За спиной этого коротышки солдата, который позвал нас в надежде, что мы поднимемся на палубу и поможем снять заболевших пленных, стояло еще пять или шесть болгарских солдат, таких же оборванцев. Они выглядели глубокими стариками. Может, такими они были и на самом деле. Молодежь и крепких мужчин поубивали в войнах, которые здесь, на Балканах, следовали одна за другой.
– Эй вы, давай сюда! Чего ждать, или думаете, что вас с музыкой встретят? Музыки не будет… – Он было улыбнулся, но улыбка тотчас застыла на его сухих, потрескавшихся от ветра губах. И только добавил: – Давайте сюда, это румыны… из ваших…
– Айда, парни, надо пособить!
– Айда, дядюшка Опришор!
Вместе с нами на пароходик поднялись и полуголые пастухи, сидевшие в сарае.
– Румыны ведь, земляки. Да мы бы пришли и чужим пособить. Пленный – это пленный. В беде, значит. Так ведь, болгарин?
– Это уж точно, румын!
По железной винтовой лестнице один за другим мы спустились вниз, в полукруглое помещение.
На голом полу, тесно прижавшись друг к другу, словно пытаясь согреться в этой душной и смрадной плавучей камере, лежало человек тридцать солдат. Не люди – скелеты… Кожа да кости… Да глаза, блестевшие тускло-тускло, того и гляди потухнут. То, что некогда было военной формой, превратилось в полуистлевшие лохмотья.
Все, сколько нас было – семь-восемь человек, спустившихся в трюм, – прислонились к дощатой переборке. И замерли, потрясенные зрелищем; только губы у нас дрожали, выдавая сострадание. Мы смотрели на больных, а больные глядели на нас потухшим взором. Один из них проговорил голосом пришельца с того света, отрешенным и глухим:
– Неужели до родины добрались, братцы?
– Да, вы на родине.
– Где же мы?
– В Зимниче.
– Вот теперь и помереть можно…
– Раз уж добрались, не помрете.
– С голоду околеваем… Все время одной травой кормились да корой с дерева. В болгарских горах…
– Ну, взваливайте больных на спины и выносите с парохода, а то, неровен час, вернется немец офицер, тогда уж несдобровать ни вам, ни нам…
Это гаркнул однорукий. Он стоял на верхней ступеньке лестницы. Приказать-то легко, а вот попробуй выполнить. Мертвеца на спине тащить потяжелее, чем живого.

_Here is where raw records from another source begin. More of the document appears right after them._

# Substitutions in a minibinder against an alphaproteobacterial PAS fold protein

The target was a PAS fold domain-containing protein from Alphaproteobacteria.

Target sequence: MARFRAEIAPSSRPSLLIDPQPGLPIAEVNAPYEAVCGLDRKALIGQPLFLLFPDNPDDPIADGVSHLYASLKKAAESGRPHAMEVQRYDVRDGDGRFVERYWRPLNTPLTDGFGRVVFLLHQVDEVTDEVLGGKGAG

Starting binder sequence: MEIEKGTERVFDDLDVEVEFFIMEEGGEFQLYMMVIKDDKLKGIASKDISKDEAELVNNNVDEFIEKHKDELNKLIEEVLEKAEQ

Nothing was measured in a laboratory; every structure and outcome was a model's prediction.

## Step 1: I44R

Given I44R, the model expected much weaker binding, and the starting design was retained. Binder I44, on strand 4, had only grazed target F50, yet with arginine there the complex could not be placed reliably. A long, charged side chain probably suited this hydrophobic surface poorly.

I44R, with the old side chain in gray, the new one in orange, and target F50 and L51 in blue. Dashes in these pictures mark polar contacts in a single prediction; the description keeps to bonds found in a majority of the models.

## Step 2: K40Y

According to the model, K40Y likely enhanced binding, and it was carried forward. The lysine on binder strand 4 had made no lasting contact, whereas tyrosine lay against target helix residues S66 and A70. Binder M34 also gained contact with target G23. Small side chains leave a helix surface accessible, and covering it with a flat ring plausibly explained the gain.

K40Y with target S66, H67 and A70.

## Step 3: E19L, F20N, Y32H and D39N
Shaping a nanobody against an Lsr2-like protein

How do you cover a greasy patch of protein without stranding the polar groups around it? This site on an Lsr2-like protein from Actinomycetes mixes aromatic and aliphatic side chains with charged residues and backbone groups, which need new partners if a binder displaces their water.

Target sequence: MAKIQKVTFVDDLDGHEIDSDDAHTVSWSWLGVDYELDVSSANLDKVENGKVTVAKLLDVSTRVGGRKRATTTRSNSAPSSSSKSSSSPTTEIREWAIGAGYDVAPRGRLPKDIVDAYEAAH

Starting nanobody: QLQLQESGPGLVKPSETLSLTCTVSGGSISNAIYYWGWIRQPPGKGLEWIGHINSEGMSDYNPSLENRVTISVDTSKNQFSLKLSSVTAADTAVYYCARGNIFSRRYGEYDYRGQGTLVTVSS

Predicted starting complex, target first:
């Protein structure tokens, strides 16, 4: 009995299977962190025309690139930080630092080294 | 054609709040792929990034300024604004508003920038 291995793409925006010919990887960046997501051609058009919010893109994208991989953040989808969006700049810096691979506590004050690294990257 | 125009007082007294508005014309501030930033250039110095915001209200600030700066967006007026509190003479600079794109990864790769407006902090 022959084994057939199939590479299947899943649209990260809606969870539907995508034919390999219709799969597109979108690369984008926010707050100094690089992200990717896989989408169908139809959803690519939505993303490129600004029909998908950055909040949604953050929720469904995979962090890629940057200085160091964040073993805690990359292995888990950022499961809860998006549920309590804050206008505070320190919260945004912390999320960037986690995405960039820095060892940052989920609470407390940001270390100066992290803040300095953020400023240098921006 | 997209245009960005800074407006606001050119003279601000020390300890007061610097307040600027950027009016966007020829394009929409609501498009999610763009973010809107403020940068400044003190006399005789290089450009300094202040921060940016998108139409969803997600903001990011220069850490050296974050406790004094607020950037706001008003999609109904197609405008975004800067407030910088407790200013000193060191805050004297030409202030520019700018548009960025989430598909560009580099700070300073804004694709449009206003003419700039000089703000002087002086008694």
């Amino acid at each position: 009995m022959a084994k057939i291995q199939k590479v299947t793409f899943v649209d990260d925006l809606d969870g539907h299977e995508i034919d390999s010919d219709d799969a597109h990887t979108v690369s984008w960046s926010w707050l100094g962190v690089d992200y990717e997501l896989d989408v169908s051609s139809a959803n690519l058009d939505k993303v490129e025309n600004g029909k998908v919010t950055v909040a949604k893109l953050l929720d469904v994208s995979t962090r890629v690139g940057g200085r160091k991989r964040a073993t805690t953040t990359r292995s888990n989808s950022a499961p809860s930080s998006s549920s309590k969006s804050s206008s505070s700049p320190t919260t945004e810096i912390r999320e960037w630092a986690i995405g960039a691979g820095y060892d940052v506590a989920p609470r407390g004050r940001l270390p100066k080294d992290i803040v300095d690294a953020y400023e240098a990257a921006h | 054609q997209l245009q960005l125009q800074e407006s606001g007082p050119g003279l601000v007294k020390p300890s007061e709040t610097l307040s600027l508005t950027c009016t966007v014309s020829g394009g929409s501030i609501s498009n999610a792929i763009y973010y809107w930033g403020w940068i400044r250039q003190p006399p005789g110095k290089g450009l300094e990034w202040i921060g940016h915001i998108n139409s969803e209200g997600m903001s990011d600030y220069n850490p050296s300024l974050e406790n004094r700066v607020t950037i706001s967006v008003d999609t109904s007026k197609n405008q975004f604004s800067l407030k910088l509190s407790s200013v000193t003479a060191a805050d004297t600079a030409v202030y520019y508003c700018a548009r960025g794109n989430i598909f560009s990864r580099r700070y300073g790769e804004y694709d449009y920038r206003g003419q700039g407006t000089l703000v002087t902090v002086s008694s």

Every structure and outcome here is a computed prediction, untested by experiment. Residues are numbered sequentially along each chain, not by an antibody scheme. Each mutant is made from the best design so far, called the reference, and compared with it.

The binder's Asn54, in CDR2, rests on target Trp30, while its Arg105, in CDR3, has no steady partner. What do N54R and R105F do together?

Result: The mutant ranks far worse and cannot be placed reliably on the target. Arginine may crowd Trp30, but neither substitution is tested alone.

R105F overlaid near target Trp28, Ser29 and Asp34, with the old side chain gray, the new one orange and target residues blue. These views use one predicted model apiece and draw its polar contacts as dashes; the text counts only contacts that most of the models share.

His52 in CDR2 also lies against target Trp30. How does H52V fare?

Я взвалил одного солдата на плечи и стал подыматься по лестнице. Страхи мои оказались напрасными. Человек был совсем легким – не человек, а кожаный мешок с громыхающими костями. Он обхватил меня за шею – руки у него желтые, как у мертвеца, с синими ногтями. Я догадался, что он еще жив, по горячечному дыханию, обжигавшему мне затылок.
Четыре раза спускался я в трюм. И четыре раза взбирался по винтовой лестнице, нащупывая ногой ступеньку за ступенькой – не дай бог споткнуться и сорваться вниз.
Мы уложили полумертвых пленных на сухое место под навесом сарая. Их было тридцать два человека. Немцы, сопровождавшие быков, стада коров и отары овец, тоже взглянули на пленных, но не выразили никакого удивления – откуда ему взяться у бывалых солдат, привыкших и к более страшным картинам? После стольких мучительных лет, проведенных среди мертвых и умирающих, чужая смерть уже не трогала их.
Лишь по лицу хромого пробежала тень. Он обратился с каким-то вопросом к своим товарищам, ему ответили, и он опять принялся собирать сухой хворост и обломки досок. Набрав порядочную кучу, раздул потухший было огонь и повесил над пламенем котелок с водой, бросив туда несколько больших комков цикория. Самый старый из немцев собрал на дне ранца пригоршню сахара и опустил его в черную жижу.